Kashmir’s first woman architect designed her own stepping stones to success

By Mudassir Kuloo | AUG 2017

SRINAGAR: When Ishrat Nowshehri started her schooling, she instinctively inclined towards the art of design and drawing. Her parents had expected her to become an engineer like her brother, or perhaps a doctor like her two sisters.

But Ishrat chose a field that almost no Kashmiri girl had till then __ architecture.

Two decades back, architecture as a career for a woman in Kashmir was unheard of. Her parents were apprehensive and skeptical initially. But once they realized that it was in architecture and design that her heart lay, they backed her unconditionally. “When my parents realised that I am really interested in drawing and designing, they fully supported me,” says Ishrat, who has the distinction of being Kashmir’s first female architect.

To realize her dream, Ishrat travelled to the other end of the country: after completing her high school, she did the five-year Bachelor of Architecture course from Karnataka University, graduating in 1999.

She worked with a senior architect for some time, and then started her own architectural firm. Interestingly, she did not opt for a government job as she had always wanted to do something on her own.
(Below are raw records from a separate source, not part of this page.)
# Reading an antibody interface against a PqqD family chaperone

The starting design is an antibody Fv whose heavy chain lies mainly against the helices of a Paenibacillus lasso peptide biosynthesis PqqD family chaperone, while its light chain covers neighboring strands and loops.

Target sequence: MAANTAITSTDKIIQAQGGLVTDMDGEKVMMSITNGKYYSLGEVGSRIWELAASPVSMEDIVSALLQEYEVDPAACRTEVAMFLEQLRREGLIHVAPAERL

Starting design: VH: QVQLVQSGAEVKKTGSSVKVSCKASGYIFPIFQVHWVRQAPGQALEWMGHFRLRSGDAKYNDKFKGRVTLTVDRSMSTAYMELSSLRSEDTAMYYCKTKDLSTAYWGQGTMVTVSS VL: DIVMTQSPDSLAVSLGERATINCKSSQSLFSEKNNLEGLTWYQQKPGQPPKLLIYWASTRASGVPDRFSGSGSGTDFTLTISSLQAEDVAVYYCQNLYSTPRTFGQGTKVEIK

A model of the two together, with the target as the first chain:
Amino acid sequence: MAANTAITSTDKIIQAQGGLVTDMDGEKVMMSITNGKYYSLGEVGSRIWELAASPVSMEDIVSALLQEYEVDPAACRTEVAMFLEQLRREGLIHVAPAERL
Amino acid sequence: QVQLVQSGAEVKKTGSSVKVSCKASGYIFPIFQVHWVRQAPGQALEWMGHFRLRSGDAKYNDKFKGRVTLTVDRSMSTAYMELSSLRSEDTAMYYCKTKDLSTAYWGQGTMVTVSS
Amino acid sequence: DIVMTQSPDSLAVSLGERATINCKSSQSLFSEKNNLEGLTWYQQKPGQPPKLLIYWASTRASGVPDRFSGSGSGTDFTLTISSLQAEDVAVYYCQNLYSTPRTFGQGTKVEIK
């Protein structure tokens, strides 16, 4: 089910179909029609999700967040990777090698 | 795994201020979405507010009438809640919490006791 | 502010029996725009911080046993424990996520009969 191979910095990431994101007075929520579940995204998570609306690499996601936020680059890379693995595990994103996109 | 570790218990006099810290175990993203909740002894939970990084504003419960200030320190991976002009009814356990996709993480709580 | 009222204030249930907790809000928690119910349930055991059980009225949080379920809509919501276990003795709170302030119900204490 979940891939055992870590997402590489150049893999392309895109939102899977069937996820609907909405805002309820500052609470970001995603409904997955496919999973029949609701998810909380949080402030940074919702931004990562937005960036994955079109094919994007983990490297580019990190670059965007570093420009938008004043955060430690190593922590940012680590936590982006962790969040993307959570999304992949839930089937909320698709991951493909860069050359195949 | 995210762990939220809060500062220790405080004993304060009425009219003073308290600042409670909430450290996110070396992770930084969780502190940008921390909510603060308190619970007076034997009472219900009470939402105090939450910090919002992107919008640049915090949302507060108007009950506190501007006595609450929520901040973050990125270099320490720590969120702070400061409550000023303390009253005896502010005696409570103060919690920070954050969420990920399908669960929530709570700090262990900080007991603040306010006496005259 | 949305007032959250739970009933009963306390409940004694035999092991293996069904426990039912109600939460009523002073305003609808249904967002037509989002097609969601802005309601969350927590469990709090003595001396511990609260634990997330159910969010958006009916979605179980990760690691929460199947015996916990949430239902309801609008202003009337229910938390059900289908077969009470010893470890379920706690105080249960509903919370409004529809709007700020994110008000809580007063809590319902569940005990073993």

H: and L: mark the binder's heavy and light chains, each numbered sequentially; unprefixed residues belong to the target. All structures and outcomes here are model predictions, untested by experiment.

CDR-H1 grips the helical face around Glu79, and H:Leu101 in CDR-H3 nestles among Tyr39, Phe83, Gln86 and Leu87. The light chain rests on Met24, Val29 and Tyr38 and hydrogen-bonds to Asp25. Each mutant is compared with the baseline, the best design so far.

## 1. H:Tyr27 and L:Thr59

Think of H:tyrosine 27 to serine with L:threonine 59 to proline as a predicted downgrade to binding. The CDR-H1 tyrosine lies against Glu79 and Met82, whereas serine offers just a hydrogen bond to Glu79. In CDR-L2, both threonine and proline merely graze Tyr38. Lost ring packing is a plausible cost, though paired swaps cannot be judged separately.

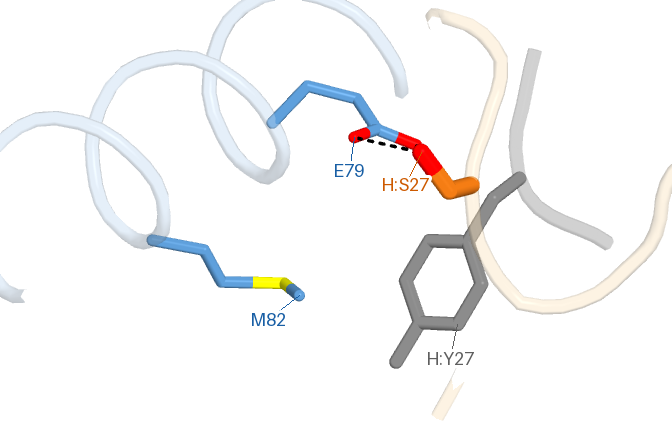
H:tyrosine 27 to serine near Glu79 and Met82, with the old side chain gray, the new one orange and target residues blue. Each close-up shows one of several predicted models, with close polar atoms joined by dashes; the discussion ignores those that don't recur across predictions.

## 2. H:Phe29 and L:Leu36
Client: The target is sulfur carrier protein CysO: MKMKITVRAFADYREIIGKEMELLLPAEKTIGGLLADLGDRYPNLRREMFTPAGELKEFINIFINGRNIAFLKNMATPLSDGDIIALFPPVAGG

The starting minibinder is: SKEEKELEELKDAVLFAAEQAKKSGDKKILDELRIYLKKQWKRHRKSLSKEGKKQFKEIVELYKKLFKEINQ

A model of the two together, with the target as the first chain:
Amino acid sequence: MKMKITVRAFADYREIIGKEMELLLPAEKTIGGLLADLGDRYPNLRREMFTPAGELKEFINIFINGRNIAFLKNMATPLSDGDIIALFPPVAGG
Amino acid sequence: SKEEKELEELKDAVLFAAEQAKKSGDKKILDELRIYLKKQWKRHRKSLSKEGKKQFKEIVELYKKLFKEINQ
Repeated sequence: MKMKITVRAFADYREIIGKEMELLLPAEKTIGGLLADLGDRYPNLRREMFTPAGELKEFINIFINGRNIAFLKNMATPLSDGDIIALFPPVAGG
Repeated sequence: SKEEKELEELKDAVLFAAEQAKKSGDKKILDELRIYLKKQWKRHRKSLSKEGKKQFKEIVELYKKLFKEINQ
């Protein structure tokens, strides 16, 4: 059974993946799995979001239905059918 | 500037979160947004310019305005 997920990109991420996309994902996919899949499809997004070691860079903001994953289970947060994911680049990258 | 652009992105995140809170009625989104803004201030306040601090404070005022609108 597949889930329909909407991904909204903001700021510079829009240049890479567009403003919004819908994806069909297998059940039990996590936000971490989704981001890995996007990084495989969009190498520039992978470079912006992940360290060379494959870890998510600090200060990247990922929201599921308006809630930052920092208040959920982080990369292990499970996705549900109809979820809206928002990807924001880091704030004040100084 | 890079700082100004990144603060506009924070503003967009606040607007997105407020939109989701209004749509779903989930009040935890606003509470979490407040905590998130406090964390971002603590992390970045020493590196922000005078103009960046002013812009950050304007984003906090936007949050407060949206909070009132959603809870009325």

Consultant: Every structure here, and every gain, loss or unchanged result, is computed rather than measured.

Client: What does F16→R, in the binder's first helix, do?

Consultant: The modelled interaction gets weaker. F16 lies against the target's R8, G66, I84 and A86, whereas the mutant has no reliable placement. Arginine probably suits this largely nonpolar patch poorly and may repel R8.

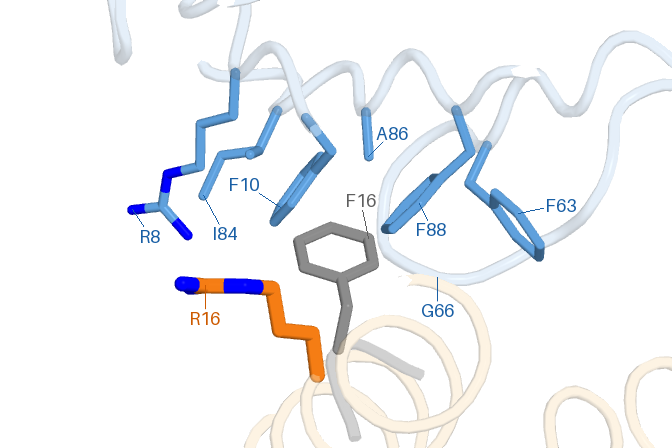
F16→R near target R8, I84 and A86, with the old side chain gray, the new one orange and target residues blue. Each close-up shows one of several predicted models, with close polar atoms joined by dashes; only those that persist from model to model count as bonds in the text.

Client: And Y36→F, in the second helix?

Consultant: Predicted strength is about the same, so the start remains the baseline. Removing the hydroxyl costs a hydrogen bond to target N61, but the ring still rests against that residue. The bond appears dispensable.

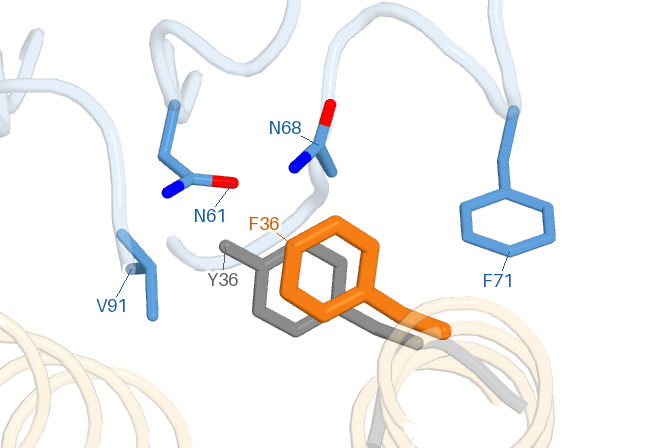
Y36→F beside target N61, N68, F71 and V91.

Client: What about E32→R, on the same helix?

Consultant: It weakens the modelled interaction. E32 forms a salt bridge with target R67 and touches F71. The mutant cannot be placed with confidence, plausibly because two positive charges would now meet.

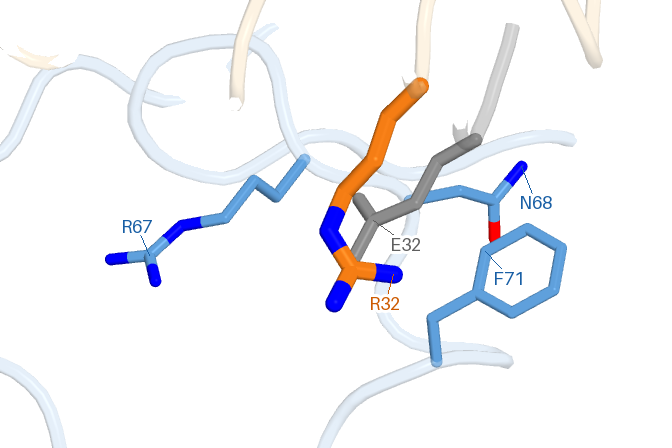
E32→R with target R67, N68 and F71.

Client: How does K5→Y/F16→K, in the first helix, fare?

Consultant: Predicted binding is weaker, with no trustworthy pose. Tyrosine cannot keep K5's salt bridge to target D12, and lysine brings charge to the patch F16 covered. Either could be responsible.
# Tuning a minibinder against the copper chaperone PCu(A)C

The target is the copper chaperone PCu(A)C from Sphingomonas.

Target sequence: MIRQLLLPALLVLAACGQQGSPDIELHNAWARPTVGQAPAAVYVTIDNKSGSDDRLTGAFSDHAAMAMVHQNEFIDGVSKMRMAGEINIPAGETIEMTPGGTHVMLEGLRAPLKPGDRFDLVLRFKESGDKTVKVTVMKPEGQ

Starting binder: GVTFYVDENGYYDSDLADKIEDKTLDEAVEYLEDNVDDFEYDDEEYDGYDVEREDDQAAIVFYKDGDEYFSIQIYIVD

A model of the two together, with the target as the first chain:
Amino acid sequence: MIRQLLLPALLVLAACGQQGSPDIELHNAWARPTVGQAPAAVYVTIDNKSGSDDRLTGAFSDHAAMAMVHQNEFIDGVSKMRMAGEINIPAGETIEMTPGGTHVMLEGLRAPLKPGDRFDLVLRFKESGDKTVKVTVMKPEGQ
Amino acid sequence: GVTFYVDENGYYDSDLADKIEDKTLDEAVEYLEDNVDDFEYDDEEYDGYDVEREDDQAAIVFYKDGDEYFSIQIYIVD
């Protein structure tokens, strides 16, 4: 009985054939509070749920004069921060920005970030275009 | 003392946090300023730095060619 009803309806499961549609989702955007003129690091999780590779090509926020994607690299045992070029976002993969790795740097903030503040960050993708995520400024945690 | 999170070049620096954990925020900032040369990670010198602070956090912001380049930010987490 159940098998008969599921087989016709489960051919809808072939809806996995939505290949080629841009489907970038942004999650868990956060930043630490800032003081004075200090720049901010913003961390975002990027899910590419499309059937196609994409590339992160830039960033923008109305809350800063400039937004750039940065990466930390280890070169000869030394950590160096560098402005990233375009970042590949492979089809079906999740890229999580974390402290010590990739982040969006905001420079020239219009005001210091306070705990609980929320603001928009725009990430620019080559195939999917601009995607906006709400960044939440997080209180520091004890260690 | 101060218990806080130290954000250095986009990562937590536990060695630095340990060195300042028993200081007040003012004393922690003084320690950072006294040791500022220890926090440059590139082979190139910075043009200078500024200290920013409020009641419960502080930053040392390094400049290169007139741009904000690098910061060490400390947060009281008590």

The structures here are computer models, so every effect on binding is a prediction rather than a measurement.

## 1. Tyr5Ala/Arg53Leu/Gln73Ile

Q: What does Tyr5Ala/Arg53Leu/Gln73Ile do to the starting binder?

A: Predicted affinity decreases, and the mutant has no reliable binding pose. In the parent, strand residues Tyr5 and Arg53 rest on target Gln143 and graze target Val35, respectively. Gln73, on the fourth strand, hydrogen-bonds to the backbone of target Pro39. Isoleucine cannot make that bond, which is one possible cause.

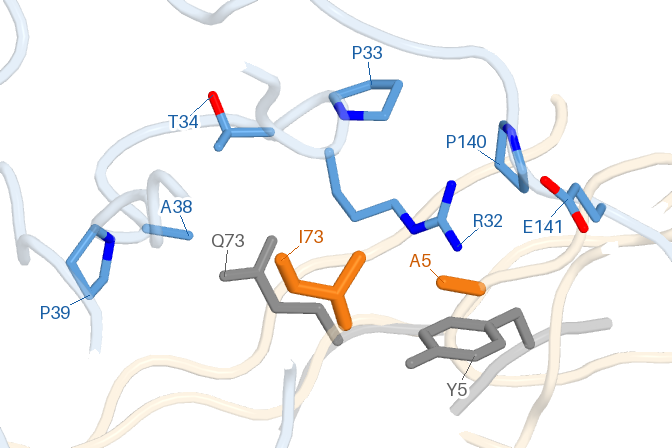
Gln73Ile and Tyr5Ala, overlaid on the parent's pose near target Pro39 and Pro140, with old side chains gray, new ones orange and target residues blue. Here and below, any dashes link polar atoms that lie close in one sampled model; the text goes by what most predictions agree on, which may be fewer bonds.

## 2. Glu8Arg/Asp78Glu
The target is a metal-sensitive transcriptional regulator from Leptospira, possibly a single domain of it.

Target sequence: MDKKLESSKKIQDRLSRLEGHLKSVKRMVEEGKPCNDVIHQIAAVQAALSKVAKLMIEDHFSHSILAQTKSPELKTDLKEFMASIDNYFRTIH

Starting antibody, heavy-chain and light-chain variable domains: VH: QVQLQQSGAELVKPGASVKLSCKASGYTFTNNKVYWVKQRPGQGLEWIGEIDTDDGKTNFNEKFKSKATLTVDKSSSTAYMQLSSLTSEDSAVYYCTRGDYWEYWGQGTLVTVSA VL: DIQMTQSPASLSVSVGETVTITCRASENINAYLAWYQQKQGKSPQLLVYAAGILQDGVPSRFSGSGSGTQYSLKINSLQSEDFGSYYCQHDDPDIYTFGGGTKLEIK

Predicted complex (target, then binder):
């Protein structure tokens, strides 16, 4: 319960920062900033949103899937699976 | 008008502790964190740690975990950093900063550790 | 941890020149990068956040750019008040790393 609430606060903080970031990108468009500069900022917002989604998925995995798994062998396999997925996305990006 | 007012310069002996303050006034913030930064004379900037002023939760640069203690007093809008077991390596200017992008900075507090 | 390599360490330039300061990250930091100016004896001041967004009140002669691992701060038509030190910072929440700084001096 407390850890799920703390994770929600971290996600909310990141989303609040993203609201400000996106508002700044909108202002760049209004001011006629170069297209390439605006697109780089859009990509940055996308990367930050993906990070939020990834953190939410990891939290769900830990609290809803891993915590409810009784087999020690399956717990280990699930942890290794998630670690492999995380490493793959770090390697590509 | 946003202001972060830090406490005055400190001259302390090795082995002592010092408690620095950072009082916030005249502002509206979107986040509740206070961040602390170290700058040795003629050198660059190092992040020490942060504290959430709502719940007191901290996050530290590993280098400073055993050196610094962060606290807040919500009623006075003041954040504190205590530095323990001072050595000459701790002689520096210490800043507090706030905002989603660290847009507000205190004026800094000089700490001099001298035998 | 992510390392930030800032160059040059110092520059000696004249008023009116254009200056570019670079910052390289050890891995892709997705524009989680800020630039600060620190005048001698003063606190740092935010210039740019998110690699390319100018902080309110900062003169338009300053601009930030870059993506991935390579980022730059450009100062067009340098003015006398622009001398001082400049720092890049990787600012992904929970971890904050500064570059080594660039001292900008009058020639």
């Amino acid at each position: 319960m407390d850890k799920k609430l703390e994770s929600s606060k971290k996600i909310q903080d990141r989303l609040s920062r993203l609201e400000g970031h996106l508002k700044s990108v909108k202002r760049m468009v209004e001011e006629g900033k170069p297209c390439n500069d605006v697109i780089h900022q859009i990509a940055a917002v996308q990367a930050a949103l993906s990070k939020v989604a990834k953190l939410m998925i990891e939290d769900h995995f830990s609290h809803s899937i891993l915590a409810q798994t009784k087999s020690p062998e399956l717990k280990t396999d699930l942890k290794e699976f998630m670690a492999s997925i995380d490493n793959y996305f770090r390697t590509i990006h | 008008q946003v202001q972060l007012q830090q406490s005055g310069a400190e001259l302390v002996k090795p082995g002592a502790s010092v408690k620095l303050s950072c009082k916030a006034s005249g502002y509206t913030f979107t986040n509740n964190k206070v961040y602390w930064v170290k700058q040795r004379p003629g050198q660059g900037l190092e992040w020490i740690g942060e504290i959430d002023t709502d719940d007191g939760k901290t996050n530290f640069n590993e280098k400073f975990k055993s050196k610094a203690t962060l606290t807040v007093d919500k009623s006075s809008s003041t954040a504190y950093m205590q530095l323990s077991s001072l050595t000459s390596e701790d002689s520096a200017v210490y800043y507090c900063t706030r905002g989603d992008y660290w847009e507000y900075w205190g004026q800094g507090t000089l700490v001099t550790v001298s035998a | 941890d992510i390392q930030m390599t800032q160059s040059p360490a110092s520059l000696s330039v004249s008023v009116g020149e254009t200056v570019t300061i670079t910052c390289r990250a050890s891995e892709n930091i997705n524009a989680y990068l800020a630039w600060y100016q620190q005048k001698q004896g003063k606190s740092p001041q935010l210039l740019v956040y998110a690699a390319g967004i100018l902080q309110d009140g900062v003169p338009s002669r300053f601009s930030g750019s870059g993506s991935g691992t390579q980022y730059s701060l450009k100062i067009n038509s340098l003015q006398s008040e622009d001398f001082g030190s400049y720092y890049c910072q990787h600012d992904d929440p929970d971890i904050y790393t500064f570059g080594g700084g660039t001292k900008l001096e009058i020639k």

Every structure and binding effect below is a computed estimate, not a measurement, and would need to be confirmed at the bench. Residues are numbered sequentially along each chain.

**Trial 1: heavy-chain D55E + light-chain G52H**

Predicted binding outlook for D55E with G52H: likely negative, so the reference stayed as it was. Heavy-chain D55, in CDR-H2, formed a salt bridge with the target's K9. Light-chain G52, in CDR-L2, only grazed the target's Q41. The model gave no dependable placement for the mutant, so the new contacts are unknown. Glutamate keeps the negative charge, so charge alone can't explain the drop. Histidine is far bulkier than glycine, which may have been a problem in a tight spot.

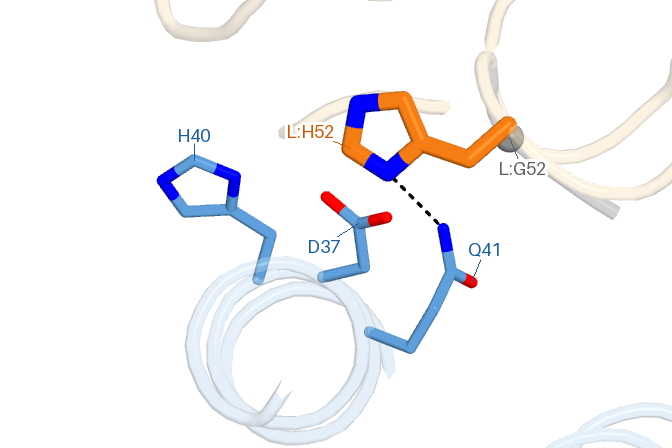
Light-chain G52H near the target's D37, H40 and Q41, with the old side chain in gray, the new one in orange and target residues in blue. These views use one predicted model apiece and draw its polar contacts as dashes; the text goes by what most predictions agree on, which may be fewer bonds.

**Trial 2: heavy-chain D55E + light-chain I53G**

“I work both on traditional and contemporary designs,” says Ishrat, who firmly believes that local architects are in a position to give better designs for that region as they are more aware of Kashmiri tradition, culture and weather conditions.

“Aspiring architects from outside also do internship with us,” she discloses proudly. “If you work hard and respect this profession, it will give you a good income and respect in return,” she says.

Over the years, Ishrat has worked on various large projects including government buildings, hotels and residential houses. Important buildings designed by her include the Home Science Department building of Kashmir University, its Distance Education Department, and the Kashmir University Sheikh-ul-Alam Chair building.

Her design for the Kashmir Haat in Srinagar city won her a government award in 2005. She is now looking forward to working on designs of projects of the Tourism Department.

Happily, Ishrat has not faced gender bias at work. Asked how difficult it is for her to work in a ‘male dominated’ society, she says: “People respect me when they see a woman working in this field. I get respect everywhere — both in office and from clients.”

Ishrat feels people should choose that profession in which they have an interest, and firmly believes that parents should not force their decisions on their children.

There is a huge scope in this field, but one needs to have passion and the desire to work, in order to succeed. “You can only prove yourself in this field if you have better imagination, graphics and drawing (than your competitors). Every new project is examination for an architect,” she says.

Ishrat has now become an inspiration for several women in the Valley, and more girls are taking up architecture as a profession.

“Whoever seeks my advice about their career, I tell them: ‘Don’t be forced into this field. Get in only if you have patience and a good imagination for design’.”

Presently, Ishrat says, there are around 30 to 40 professional architects in Kashmir and there are a lot of job opportunities in this field.

“Even people from far-flung areas want modern and environment-friendly designs for their houses,” she adds. And that ensures that architects are never out of work __ especially talented ones like Ishrat.